St. Anthony Coptic Orthodox Church in Maitland will undergo a major transformation starting later this year with construction of new church buildings bearing the Coptic religion's traditional architecture.
The Coptic church, which bought the property at 1185 N. Wymore Road in July 2011, plans to add several new buildings totaling nearly 28,000 square feet of covered space on the 2.39-acre site. The main building will be capped by a dome and two 59-foot-tall towers topped by crosses.
"If you research the Coptic style, you will see they all have a dome and two towers," Father Daoud Tawadrous, head clergyman at the church, told GrowthSpotter on Thursday. "Most of the Coptic churches are styled that way."
Maitland City Council approved the church's preliminary Develompent Plan and request to rezone the property from residential to planned development on July 24.
The next step is gaining final engineering and site plan approval for a new 300-seat, 7,388-square-foot sanctuary; a two-story, 19,601-square-foot multipurpose building; and an 802-square-foot administrative center. The existing 3,441-square-foot chapel will undergo significant renovations and be used as a smaller worship hall for weekday services, Tawadrous said.

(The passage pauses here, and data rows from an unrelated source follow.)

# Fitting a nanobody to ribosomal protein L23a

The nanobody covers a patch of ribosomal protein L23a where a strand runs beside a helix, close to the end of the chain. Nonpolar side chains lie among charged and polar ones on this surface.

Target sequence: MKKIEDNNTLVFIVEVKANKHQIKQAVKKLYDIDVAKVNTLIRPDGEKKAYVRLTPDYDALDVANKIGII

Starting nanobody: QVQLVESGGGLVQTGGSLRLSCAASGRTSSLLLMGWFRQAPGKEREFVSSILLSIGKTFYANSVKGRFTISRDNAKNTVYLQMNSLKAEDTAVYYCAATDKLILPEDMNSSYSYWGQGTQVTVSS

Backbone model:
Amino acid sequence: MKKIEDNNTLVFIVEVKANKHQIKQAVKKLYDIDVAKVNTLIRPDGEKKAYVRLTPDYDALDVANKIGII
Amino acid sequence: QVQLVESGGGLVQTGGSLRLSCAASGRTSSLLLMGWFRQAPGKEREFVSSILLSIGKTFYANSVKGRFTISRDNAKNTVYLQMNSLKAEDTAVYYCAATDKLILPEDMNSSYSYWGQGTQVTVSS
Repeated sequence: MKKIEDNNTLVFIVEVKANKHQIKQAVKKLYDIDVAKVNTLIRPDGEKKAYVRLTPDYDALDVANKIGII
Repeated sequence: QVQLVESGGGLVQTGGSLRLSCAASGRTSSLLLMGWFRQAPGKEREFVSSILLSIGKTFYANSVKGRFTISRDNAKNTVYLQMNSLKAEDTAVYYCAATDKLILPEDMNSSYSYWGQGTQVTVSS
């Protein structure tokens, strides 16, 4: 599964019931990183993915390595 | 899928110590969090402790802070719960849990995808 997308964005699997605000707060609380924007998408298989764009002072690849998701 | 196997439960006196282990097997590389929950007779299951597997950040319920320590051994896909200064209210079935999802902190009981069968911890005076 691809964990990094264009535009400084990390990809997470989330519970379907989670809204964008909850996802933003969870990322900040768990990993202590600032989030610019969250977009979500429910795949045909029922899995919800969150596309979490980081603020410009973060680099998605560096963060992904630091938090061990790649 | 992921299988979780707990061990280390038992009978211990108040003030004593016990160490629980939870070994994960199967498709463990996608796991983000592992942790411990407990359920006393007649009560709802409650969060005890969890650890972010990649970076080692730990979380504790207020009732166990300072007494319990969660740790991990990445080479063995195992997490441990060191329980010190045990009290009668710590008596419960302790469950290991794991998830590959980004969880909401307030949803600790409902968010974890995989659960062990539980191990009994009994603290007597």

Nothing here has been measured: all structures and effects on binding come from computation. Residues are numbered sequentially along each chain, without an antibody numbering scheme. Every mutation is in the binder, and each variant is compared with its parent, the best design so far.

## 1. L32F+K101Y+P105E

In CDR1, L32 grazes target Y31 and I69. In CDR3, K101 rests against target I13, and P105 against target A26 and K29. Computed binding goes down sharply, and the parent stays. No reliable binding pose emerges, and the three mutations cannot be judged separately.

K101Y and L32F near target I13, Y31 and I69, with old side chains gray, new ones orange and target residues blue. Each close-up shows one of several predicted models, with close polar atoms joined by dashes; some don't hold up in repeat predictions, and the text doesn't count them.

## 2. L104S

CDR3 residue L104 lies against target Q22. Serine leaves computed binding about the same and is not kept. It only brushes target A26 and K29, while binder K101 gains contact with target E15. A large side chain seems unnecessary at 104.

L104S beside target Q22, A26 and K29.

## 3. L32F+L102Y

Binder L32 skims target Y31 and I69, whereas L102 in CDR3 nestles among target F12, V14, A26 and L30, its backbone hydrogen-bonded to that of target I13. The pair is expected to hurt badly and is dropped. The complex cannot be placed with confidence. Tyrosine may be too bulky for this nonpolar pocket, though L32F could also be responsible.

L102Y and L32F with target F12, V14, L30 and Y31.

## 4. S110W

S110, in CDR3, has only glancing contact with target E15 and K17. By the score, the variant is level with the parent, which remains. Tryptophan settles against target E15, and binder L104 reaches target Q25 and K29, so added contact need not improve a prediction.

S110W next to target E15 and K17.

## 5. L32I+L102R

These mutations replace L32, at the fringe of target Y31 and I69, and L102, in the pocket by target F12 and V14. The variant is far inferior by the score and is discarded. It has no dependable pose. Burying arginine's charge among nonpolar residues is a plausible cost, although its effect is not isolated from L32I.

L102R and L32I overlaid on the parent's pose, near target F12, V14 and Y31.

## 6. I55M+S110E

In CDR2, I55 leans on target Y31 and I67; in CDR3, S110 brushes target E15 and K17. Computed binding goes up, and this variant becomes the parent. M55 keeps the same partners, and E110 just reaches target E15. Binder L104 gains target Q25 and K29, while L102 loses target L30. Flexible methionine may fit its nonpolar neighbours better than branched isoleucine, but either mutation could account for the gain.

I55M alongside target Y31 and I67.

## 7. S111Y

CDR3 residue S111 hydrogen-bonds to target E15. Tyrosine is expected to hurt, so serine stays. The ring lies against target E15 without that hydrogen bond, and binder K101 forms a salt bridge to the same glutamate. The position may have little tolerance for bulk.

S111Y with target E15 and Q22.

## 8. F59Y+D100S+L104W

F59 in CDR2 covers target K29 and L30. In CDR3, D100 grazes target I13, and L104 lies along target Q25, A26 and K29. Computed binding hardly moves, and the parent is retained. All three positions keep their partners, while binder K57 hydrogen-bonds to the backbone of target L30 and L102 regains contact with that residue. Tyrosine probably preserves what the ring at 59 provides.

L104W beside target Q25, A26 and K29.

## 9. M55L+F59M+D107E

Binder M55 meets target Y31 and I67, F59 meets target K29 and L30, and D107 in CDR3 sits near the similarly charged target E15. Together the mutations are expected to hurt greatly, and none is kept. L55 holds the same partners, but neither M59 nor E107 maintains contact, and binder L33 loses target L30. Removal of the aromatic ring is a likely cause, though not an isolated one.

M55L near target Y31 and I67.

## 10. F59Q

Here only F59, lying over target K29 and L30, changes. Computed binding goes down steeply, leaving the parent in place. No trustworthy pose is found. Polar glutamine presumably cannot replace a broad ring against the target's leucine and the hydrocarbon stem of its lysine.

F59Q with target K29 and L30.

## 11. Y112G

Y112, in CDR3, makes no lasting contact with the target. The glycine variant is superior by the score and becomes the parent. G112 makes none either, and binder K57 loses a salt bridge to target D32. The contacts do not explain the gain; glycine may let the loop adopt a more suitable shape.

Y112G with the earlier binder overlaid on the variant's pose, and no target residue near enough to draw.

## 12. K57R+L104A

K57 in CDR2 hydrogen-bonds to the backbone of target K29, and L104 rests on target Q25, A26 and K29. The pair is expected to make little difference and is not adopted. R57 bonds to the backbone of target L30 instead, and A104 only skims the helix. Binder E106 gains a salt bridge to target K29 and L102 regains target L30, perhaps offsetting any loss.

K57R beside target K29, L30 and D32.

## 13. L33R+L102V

Though the Maitland church has a growing congregation, that's not the main reason it is undertaking a major expansion. Tawadrous said the new buildings will enable the church to better accomplish its mission of serving its congregants as well as the surrounding community. The multipurpose building will provide more room for youth-oriented programs and a place for the kids to eat after services.
The church also operates a food bank and free health clinic open to needy families, regardless of faith.
"The main purpose of these buildings is to serve our children and the community too," Tawadrous said. "We have more than 70 families in the community that come to us."
The church's congregation consists of about 140 families, he added.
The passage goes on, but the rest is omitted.